Saatolog.com.tr Logo

Paris Moda Haftası’nın Ardından

23 Ocak 2024
Paris Moda Haftası’nın Ardından
Milano’nun daha sakin programının aksine Paris Moda Haftası kıdemli tasarımcıların ve görkemli modaevlerinin resmi geçidine ev sahipliği yaptı.

Paris Moda Haftası’nın açılışını hepimizin yakından tanıdığı isim, Burç Akyol yaptı. 2020’de Fashion Trust Arabia’yı kazanan Akyol, resmi takvimdeki ikinci defilesini Paris’in göbeğindeki Institut du Monde Arabe’da sundu. Minimal silüetlerin ağırlıkta olduğu koleksiyon için Akyol, şov sonunda verdiği röportajda “Avukatları anımsatan sıkıcı bir minimalizm değil, kişinin kendi karakterini ortaya koyabilecek bir minimalizm” diyordu. Kıyafetlerden birinin üzerinde Rumi’nin dizeleri bile vardı.

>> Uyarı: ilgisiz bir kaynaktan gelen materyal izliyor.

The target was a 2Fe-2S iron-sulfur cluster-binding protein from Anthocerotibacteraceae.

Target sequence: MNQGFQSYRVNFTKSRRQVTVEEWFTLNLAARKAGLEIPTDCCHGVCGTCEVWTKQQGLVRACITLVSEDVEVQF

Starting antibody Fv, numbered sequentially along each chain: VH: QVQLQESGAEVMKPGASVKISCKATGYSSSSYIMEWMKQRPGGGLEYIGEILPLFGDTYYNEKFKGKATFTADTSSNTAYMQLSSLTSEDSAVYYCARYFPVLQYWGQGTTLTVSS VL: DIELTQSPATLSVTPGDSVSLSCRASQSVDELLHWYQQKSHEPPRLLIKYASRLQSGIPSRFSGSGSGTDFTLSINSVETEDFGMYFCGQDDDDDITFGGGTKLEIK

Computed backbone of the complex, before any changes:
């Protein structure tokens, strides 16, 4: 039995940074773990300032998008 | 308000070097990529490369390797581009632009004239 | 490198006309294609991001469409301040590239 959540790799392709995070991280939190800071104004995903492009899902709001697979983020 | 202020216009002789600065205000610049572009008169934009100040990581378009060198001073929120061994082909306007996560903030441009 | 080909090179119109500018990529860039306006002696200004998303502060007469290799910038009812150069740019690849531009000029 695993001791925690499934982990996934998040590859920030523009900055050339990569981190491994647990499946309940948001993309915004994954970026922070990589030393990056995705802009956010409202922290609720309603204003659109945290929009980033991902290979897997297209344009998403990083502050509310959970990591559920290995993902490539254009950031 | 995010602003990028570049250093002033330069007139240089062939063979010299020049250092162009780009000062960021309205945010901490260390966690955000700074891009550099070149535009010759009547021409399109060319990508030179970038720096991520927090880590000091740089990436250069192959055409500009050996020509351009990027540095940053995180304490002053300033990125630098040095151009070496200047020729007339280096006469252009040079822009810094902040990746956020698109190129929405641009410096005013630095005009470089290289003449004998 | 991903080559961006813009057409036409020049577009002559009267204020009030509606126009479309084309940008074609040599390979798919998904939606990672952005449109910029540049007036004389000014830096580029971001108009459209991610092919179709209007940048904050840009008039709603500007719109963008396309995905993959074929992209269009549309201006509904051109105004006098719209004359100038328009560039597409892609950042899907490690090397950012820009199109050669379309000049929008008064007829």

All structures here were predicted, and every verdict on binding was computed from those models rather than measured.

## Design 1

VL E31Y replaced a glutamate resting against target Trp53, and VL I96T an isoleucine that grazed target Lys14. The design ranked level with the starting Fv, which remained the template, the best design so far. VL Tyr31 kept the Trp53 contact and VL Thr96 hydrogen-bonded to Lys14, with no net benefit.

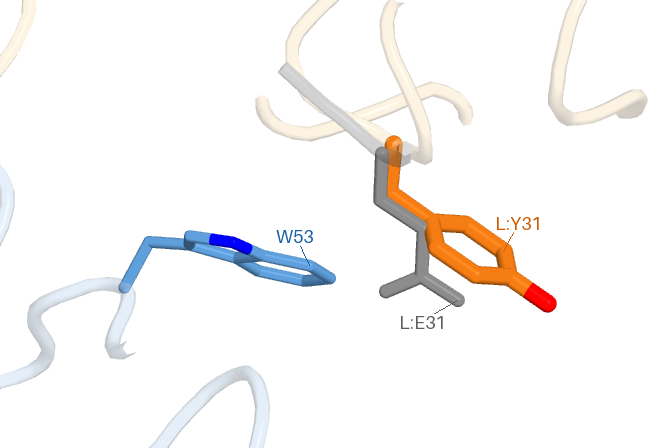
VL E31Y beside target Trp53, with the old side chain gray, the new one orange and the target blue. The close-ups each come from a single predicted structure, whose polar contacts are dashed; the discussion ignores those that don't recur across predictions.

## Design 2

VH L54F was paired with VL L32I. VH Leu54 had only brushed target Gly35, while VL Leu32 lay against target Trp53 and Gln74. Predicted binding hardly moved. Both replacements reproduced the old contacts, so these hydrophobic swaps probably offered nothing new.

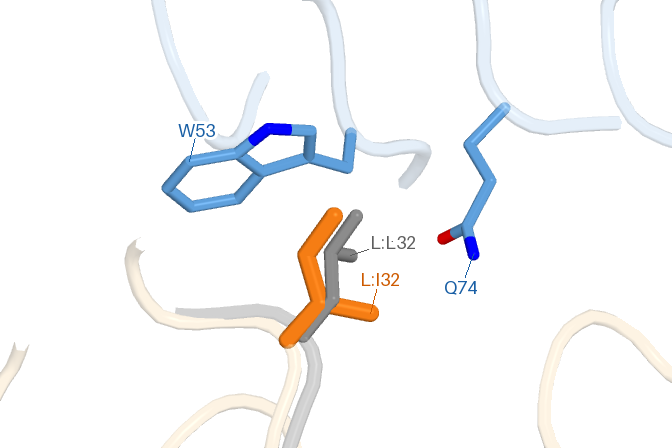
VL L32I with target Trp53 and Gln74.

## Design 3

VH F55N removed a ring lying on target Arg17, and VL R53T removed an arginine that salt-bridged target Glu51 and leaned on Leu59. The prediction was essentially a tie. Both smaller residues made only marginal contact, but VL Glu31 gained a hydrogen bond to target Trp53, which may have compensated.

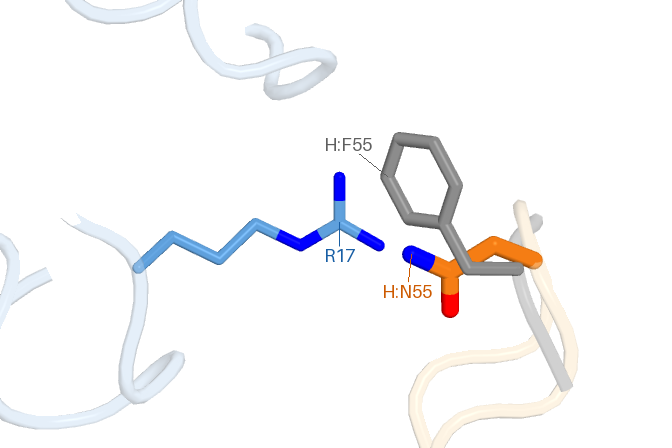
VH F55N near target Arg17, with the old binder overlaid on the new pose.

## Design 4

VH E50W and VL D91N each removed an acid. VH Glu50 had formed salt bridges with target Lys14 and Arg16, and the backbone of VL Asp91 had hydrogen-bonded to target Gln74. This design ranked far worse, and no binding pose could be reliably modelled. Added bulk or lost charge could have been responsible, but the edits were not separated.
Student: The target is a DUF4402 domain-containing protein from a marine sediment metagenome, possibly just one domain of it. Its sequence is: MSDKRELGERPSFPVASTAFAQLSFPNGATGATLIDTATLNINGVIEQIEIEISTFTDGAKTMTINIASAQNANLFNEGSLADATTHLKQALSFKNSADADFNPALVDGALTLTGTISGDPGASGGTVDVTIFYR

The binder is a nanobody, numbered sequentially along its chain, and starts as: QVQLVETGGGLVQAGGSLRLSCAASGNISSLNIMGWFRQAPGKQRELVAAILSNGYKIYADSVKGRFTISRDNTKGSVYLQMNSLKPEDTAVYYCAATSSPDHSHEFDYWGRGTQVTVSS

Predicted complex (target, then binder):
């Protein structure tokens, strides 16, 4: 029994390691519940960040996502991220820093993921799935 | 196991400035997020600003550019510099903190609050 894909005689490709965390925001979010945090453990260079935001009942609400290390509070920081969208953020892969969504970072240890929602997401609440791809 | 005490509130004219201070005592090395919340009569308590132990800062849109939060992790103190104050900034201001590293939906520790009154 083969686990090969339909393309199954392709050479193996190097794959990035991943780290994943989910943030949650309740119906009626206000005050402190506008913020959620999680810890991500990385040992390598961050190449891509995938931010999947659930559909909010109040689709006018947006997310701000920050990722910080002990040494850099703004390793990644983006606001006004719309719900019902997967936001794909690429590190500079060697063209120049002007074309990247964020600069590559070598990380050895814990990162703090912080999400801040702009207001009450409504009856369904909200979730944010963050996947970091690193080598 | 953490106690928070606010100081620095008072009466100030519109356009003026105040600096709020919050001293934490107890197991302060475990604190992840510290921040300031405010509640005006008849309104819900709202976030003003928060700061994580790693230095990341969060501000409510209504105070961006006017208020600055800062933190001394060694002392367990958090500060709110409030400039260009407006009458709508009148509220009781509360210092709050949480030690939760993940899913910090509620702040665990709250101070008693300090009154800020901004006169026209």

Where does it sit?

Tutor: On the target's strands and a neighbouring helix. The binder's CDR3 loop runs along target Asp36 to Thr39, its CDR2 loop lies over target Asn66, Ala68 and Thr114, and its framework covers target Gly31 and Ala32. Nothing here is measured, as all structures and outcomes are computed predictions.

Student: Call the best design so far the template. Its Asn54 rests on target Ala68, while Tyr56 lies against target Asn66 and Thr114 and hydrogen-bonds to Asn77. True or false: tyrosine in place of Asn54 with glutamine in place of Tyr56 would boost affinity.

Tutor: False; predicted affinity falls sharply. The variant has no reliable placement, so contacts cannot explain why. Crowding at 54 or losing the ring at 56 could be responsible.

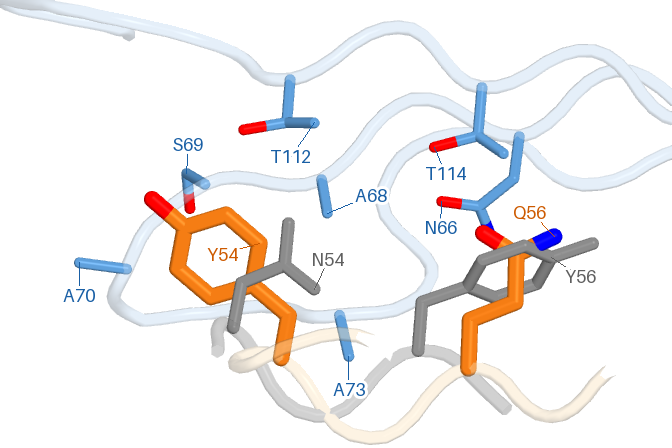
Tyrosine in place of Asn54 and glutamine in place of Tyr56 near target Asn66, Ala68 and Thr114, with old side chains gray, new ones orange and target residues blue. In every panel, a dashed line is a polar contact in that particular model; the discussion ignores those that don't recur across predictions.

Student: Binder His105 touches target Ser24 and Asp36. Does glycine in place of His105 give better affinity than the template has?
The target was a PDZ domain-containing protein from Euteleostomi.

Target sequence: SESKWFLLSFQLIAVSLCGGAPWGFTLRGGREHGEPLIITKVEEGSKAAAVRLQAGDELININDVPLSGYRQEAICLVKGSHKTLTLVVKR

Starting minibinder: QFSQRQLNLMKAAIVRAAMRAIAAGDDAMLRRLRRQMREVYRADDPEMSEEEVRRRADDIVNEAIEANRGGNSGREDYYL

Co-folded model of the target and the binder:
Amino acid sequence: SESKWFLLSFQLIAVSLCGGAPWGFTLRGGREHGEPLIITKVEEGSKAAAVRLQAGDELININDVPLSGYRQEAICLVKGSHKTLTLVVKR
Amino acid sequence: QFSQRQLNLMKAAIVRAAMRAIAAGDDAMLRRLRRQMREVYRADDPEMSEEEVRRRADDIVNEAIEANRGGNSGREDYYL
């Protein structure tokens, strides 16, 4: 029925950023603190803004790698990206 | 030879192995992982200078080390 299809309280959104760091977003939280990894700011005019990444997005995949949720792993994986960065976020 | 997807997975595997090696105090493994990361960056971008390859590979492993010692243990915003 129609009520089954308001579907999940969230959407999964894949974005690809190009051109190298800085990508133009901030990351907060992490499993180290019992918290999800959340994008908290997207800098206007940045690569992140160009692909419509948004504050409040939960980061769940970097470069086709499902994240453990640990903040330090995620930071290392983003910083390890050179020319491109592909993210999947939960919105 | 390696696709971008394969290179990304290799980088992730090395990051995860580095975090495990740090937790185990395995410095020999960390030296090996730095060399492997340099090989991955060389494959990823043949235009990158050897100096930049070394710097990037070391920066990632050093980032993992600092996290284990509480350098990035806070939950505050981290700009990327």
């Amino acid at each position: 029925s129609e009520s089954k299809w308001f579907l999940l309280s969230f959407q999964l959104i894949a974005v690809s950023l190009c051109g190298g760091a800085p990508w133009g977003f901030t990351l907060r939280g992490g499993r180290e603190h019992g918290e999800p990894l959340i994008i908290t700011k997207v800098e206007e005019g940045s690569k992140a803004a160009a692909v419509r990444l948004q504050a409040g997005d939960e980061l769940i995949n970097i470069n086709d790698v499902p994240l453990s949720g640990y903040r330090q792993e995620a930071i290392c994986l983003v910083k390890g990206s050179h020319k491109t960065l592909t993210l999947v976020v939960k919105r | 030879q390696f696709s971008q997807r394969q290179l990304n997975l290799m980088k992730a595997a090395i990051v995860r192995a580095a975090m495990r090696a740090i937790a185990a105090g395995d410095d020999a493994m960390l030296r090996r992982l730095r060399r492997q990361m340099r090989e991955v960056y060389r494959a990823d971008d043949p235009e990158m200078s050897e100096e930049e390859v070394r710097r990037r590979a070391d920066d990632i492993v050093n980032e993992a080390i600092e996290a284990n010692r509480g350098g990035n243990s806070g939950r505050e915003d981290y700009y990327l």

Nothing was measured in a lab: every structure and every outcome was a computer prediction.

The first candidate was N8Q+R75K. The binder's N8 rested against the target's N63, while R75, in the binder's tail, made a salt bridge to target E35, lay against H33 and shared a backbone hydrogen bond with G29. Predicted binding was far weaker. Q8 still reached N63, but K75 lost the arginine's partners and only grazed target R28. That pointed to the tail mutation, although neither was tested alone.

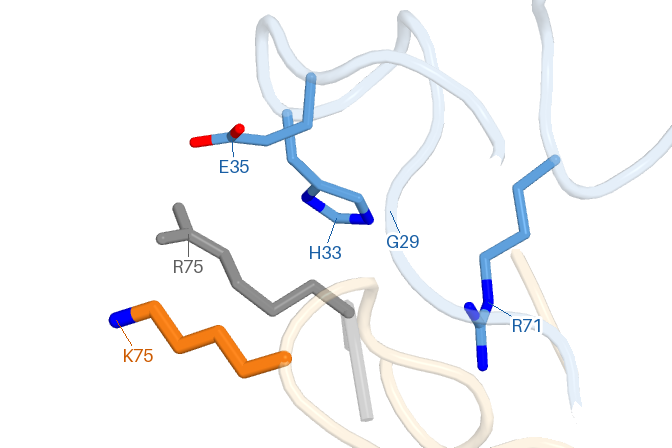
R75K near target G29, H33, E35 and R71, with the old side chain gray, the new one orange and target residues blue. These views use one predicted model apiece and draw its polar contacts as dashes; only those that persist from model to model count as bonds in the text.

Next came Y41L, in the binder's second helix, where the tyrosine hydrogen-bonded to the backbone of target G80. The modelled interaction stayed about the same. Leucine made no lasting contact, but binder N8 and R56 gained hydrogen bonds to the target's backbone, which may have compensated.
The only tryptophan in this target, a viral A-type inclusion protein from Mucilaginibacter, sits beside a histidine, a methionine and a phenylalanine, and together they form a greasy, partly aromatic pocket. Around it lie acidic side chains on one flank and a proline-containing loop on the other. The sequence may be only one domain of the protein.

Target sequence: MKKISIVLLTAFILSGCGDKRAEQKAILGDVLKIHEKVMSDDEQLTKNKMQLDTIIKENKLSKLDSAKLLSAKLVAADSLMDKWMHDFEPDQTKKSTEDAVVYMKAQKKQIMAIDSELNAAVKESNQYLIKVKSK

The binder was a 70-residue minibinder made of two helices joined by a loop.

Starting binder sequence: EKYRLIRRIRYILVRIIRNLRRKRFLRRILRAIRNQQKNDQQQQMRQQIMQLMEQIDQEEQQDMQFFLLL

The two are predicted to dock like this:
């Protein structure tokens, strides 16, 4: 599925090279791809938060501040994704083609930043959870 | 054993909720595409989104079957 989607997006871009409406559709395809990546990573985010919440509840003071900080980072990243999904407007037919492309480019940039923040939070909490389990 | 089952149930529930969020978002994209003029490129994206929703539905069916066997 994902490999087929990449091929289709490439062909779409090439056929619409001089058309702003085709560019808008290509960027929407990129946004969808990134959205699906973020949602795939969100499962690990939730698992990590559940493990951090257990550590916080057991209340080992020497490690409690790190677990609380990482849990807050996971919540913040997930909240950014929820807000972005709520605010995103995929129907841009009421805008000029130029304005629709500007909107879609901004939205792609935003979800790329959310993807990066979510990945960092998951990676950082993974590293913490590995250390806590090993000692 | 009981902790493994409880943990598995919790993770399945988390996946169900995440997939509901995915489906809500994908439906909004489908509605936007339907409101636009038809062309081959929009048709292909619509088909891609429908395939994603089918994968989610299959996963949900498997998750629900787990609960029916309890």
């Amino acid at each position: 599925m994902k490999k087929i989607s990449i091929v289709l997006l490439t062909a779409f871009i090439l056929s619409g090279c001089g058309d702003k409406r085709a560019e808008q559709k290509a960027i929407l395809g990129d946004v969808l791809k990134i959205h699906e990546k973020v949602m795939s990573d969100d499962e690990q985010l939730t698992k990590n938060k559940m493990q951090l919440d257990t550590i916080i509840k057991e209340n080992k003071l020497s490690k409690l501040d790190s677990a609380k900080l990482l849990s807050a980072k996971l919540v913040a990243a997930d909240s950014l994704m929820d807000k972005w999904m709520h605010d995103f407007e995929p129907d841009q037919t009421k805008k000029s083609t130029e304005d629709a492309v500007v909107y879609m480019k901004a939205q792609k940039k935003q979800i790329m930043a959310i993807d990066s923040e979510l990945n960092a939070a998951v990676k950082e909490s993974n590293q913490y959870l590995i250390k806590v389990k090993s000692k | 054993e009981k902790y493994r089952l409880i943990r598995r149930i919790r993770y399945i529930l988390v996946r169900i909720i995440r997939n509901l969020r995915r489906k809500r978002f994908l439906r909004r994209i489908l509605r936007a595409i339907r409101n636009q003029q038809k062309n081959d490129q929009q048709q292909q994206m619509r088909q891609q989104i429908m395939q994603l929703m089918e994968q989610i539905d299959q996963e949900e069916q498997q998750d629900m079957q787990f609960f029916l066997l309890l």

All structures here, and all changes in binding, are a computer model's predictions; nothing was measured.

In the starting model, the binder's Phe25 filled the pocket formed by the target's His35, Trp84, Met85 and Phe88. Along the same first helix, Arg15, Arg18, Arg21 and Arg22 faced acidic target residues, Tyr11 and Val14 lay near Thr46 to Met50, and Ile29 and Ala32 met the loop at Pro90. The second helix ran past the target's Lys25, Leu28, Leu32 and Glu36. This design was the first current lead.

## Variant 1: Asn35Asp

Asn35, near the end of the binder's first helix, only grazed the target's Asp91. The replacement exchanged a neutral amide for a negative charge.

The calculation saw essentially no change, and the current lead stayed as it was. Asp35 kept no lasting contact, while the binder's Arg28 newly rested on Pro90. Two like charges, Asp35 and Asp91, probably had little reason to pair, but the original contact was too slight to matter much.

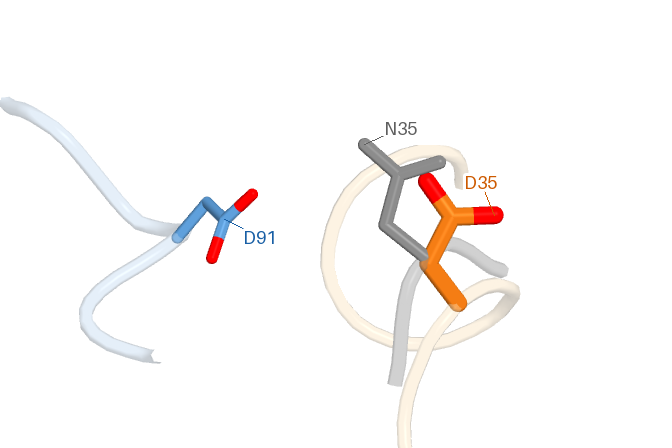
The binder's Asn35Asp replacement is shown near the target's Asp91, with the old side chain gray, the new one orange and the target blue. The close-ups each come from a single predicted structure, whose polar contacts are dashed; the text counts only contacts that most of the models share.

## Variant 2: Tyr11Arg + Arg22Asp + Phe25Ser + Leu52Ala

Paris Moda Haftası’nın Ardından

Ancak haftanın en çok konuşulan ve esas açılışını yaptığını söylemekte bir sakınca görmeyeceğimiz Louis Vuitton’da minimalizmden en ufak bir iz yoktu. Pharrell Williams’ın üçüncü, Paris’te düzenlediği ise ikinci Louis Vuitton koleksiyonu için seçtiği yer, LVMH’in görkemli mekanlarından biri olan Foundation Louis Vuitton’du. Ancak gelen konuklar için Paris’ten Amerika Birleşik Devletleri’ne, Virginia’ya doğru seyahat ettiklerini söyleyebiliriz. Belki de uzaya doğru çıktığımız yolculuktan sonra bu haftanın en çok konuşulan ikinci seyahatiydi bu. Pharrell Williams, yeni koleksiyonunun ilhamını Western kültüründen, Amerika’nın yerli halklarından alıyordu. Üstelik adını “kültür yağmacılığına” karıştırmamak için de yerel halklarla işbirliği içindeydi. Şovda sunduğu müziklerden ürünlere kadar. Dakota ve Lakota halkının fonksiyonel işçi giyiminden ilhamla hazırlanan koleksiyonun aksesuarlarından sorumluydu. Bu arada ufak da bir not. Defilede Pharrell’in, Miley Cyrus’la hazırladıkları yeni şarkıyı da ilk kez dinledik.

Haftanın tek blockbuster sinema filmini anımsatan ve görkemli bir hikaye anlatan defilesi Louis Vuitton imzalı değildi tabii. LVMH’in diğer esas oyuncusu; Dior izleyen herkesin nefesini kestiği, dramatik gösterisiyle tüyleri diken diken eden bir performans sundu. Nureyev’den ilham alan koleksiyonda timsah derisi üstler, kimonoları çağrıştıran parçalar, incilerle bezenmiş transparan üstler yer alıyordu. Tüm bunları yaparken de modernleştirdiği simetrik kesimlerden geri kalmadı.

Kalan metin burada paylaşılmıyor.